Pesam contra a ex-chefe do executivo municipal as acusações de ter deixado de recolher as contribuições patronais ao NatalPREV, entre dezembro de 2010 a abril de 2012, o que teria gerado dívida de R$ 32.790.575,61. Em outro período, a então governante teria deixado de recolher as mesmas contribuições entre maio de 2012 a dezembro do mesmo ano, gerando dívida de R$ 25 milhões.

Seguindo o artigo 11 da Lei nº 8.429/92, Micarla de Sousa foi condenada e teve os direitos políticos suspensos pelo período de 3 anos e deve pagar multa civil no valor de 10 vezes a remuneração recebida por ela enquanto prefeita. Ela também deverá arcar com os custos do processo.

Apesar da condenação, a apresentadora e política poderá, se quiser, se candidatar nas eleições de 2022, já que a suspensão dos direitos políticos só terá efeitos a partir do trânsito em julgado (quando esgotarem as possibilidades de recurso).

A sentença foi assinada pelo juiz Airton Pinheiro da 1ª Vara da Fazenda Pública da Comarca de Natal.

A ex-prefeita escolhia quais despesas seriam pagas

O depoimento de uma ex-secretária da gestão de Sousa atestou, segundo a documentação da sentença, que Micarla “escolhia” quais despesas seriam pagas na gestão.

Isso porque “os consignados, os descontos previdenciários e a parcela patronal, juntamente como todos os demais débitos eram diariamente relacionados ao Gestor Municipal – O Prefeito, para este optasse pelo seria pago.”

Dessa forma, não cabia a Secretaria Municipal de Planejamento (SEMPLA), mas a prefeita do município a ordenação das despesas, indica a decisão.

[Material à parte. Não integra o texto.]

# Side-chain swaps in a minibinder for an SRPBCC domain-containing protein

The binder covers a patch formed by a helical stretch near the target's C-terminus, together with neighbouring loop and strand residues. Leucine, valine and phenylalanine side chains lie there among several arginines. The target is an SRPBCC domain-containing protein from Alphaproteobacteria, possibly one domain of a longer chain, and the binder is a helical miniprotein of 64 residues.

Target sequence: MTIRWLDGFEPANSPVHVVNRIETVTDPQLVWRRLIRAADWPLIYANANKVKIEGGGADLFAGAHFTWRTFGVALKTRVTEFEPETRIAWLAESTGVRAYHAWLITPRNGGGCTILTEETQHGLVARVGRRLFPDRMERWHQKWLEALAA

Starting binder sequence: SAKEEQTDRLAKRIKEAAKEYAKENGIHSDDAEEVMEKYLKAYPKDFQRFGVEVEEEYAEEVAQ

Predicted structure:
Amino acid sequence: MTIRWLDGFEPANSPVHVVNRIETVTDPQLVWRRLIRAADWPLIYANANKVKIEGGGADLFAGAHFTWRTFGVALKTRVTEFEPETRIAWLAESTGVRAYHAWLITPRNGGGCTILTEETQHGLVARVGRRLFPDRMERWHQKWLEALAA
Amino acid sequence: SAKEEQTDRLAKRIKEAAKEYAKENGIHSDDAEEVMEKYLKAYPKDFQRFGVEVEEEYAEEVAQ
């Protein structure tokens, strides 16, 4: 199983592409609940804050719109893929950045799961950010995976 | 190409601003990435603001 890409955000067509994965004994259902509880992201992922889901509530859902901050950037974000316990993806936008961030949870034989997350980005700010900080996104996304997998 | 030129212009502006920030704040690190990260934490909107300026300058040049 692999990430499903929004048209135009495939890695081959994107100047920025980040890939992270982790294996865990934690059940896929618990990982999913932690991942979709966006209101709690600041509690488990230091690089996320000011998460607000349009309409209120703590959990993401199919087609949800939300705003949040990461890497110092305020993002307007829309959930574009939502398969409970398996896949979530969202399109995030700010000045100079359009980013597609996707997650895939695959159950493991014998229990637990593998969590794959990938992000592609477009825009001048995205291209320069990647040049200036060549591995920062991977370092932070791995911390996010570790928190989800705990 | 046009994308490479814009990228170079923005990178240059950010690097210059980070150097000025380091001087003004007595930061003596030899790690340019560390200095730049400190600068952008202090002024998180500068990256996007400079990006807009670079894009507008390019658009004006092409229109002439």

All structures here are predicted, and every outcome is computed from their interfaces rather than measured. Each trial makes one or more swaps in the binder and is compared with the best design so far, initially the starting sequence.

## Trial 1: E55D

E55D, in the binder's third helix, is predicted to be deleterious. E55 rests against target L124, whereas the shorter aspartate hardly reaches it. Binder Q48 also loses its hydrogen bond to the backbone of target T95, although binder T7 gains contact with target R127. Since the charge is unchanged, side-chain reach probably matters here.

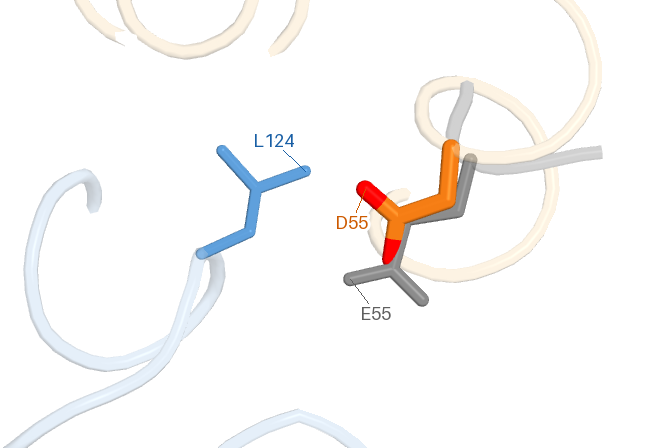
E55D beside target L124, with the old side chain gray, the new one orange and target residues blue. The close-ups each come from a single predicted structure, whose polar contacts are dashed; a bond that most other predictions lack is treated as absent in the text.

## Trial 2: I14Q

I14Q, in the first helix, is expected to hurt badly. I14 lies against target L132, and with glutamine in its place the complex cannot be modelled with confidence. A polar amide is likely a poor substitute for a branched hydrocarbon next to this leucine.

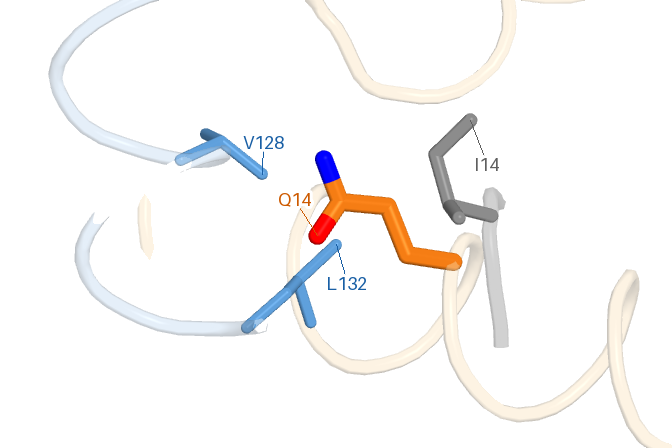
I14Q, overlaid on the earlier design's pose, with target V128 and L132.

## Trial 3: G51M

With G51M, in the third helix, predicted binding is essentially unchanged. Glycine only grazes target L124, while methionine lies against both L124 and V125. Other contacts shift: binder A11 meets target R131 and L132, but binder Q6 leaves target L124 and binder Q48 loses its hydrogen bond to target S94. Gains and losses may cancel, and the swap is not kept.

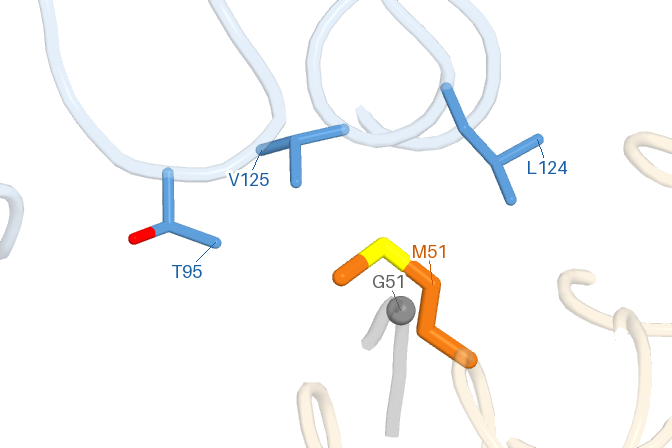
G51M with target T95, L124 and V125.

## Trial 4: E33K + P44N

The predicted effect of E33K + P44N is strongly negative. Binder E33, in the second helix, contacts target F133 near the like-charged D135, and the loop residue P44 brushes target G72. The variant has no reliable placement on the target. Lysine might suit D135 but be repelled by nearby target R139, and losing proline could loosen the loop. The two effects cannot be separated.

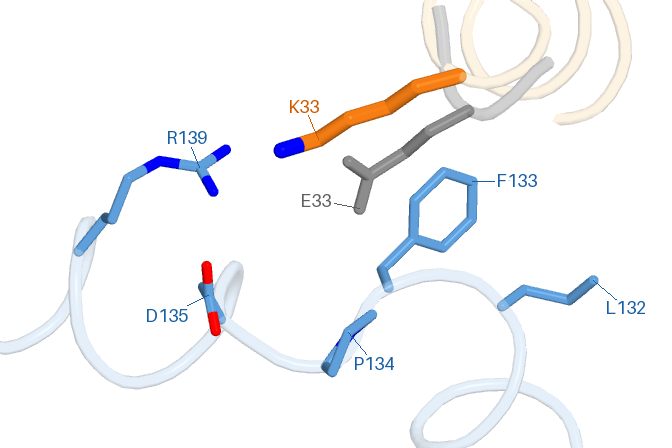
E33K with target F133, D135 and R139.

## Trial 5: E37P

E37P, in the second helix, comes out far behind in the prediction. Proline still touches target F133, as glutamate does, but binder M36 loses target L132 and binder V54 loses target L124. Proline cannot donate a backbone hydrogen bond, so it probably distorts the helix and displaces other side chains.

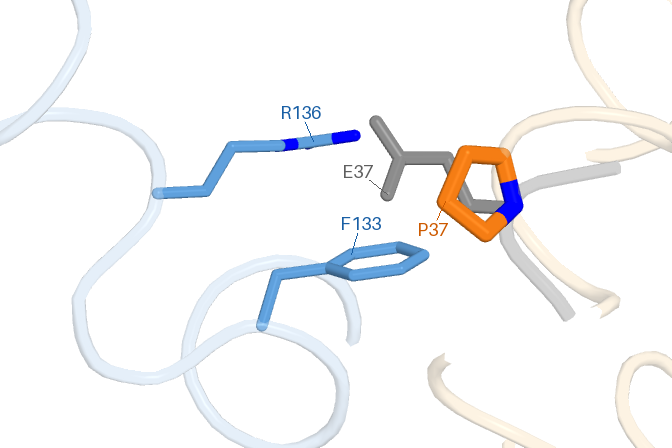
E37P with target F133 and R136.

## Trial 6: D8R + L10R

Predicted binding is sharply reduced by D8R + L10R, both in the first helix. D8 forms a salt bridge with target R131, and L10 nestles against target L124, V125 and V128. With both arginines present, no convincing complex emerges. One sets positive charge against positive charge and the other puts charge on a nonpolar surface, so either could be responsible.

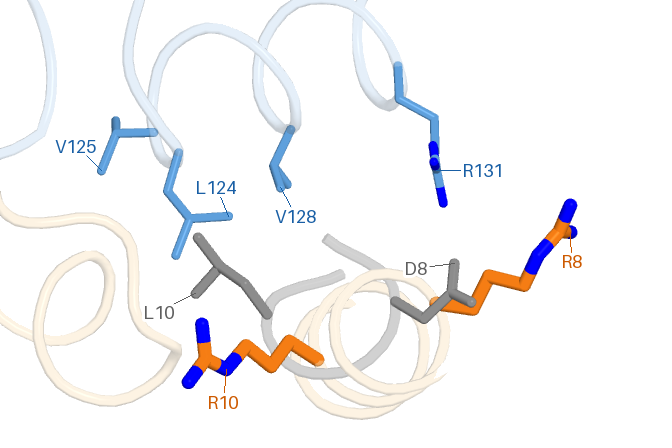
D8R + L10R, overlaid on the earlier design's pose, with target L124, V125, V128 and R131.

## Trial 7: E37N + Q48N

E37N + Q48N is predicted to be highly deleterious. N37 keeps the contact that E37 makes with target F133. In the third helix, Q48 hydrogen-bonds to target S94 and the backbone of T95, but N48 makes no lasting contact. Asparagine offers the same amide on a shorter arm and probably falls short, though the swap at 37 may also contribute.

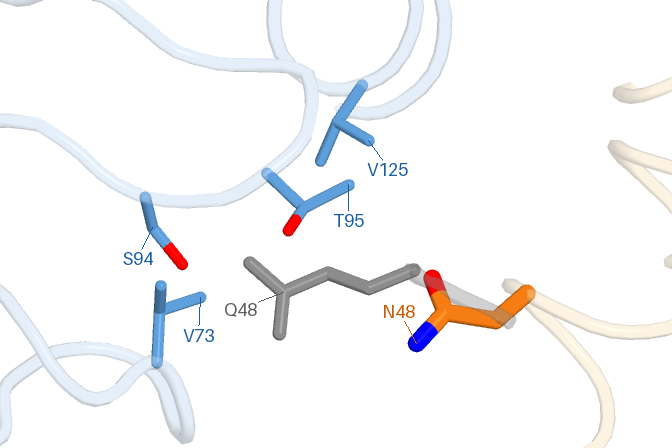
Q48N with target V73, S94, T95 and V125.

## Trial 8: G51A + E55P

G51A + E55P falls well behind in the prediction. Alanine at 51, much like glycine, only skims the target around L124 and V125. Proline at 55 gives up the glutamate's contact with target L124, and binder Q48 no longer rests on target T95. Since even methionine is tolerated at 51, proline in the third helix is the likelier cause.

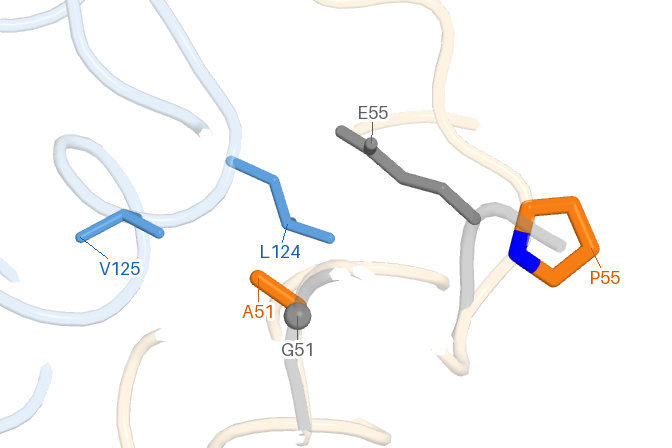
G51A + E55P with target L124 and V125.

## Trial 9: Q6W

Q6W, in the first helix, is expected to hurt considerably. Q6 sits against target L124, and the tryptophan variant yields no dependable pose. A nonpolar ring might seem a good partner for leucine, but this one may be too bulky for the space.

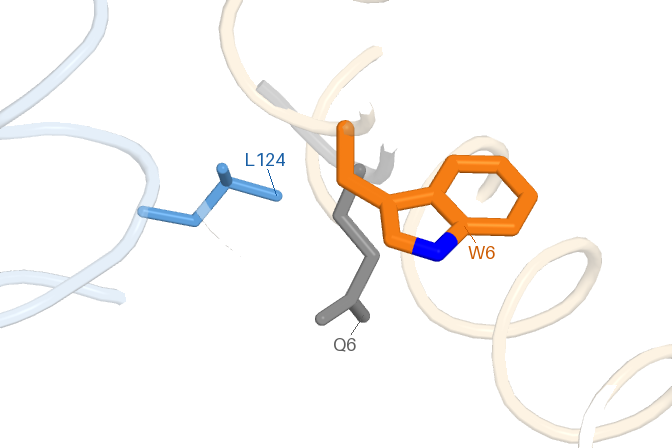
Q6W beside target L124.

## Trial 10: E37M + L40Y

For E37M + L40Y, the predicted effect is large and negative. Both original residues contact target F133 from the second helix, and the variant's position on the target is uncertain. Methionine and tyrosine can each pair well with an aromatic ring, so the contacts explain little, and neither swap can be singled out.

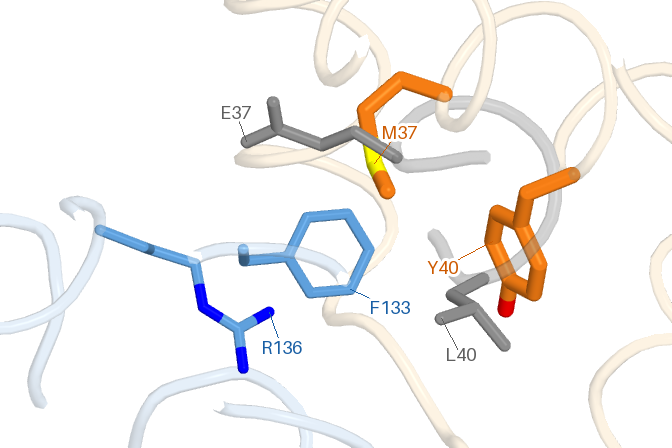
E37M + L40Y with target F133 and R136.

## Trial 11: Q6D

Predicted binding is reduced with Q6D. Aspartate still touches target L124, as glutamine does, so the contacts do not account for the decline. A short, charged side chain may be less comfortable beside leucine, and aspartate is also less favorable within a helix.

Parcelamento de dívida herdada

A dívida gerada com a previdência municipal durante os anos de governo de Sousa levou a gestão posterior do Município de Natal a solicitar o parcelamento da dívida em 240 meses, tendo em vista a necessidade de obtenção do Certificado de Regularidade Previdenciária – CRP pela prefeitura.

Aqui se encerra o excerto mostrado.